Liffey Champion
- Type: Weekly newspaper
- Format: Tabloid
- Founded: 17 May 1991
- Language: English
- Headquarters: Mill Lane, Leixlip
- City: Leixlip
- Country: Ireland
- Circulation: 7,500^{[citation needed]}
- ISSN: 1649-5756

= Liffey Champion =

Weekly newspaper of north County Kildare and west Dublin, Ireland

The Liffey Champion is a local newspaper for north County Kildare and the Lucan area of west Dublin in Ireland. It is based in Leixlip. The first edition was printed on 17 May 1991.

Published weekly every Thursday, the paper is in a tabloid format, and varies in length, averaging about 48 pages long, with approximately half of its pages being printed in full colour. The paper is currently priced at €1.90.
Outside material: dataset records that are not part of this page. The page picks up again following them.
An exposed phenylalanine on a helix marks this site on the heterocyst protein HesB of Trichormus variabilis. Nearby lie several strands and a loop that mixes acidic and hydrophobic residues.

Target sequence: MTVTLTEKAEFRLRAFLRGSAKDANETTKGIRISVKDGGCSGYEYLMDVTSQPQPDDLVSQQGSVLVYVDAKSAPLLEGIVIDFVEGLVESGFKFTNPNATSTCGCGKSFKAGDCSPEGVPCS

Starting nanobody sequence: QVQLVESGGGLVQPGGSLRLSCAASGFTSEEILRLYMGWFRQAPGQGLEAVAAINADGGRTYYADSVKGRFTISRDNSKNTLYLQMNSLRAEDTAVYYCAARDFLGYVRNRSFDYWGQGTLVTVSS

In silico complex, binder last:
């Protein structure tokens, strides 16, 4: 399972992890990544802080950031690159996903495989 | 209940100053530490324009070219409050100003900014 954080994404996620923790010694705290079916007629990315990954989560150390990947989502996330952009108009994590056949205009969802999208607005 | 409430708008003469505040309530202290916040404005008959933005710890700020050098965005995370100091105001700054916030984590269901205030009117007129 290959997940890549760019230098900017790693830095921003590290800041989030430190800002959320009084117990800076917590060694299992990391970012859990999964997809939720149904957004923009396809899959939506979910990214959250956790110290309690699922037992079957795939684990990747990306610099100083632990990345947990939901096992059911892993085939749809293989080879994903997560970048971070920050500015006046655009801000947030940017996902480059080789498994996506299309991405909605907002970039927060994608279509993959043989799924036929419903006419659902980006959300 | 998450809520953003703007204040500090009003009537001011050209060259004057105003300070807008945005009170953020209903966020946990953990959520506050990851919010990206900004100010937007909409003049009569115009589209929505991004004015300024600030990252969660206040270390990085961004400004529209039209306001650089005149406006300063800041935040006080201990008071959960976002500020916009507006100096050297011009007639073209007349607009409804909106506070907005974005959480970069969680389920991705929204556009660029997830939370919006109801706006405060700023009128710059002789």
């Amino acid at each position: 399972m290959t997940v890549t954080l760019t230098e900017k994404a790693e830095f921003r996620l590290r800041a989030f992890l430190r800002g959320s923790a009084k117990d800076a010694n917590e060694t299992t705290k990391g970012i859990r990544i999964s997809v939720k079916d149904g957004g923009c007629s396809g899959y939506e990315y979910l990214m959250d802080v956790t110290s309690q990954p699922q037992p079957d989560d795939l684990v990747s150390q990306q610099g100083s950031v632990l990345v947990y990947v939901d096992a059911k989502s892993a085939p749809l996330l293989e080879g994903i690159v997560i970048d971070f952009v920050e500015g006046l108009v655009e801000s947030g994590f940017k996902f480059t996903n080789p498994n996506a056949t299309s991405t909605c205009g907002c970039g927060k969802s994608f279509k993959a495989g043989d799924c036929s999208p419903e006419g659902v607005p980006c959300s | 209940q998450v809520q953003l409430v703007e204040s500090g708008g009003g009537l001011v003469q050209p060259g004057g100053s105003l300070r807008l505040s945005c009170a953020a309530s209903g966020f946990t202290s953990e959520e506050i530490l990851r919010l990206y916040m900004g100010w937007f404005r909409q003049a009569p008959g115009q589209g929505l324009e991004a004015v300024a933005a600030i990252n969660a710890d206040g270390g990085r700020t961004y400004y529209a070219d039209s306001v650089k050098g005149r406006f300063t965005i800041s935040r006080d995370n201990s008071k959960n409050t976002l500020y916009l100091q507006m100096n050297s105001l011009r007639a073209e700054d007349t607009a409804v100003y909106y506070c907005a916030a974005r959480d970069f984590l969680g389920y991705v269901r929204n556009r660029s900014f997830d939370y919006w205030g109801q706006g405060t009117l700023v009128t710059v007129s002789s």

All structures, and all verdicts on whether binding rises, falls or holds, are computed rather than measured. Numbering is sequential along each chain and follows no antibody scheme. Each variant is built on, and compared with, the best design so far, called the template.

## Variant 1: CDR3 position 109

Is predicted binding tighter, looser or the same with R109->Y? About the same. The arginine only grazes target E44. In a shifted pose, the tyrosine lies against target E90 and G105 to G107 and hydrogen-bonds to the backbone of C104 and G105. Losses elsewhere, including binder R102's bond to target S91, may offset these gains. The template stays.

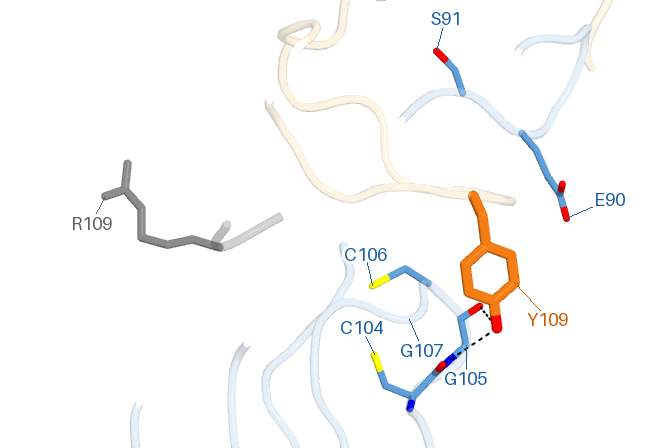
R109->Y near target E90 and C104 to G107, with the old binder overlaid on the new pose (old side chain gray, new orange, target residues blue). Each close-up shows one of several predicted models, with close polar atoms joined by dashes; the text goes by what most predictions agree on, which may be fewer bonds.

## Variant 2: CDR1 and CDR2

The paper also provides coverage of local news, major events and sport, including Gaelic football, hurling and rugby. Its journalists cover local authority meetings of South Dublin County Council and Kildare County Council, along with local court proceedings in Kilcock and Naas, and various meetings in the local communities. Several of the newspaper's journalists have gone on to take up positions in national and international media. For example, former Champion journalist Sharon Tobin later worked as a news reporter for TV3 and RTÉ News.

The newspaper is not a member of the Audit Bureau of Circulations Irish division, and as such, no official circulation figures exist. As of early 2007, the publisher supplied figures of 7,500.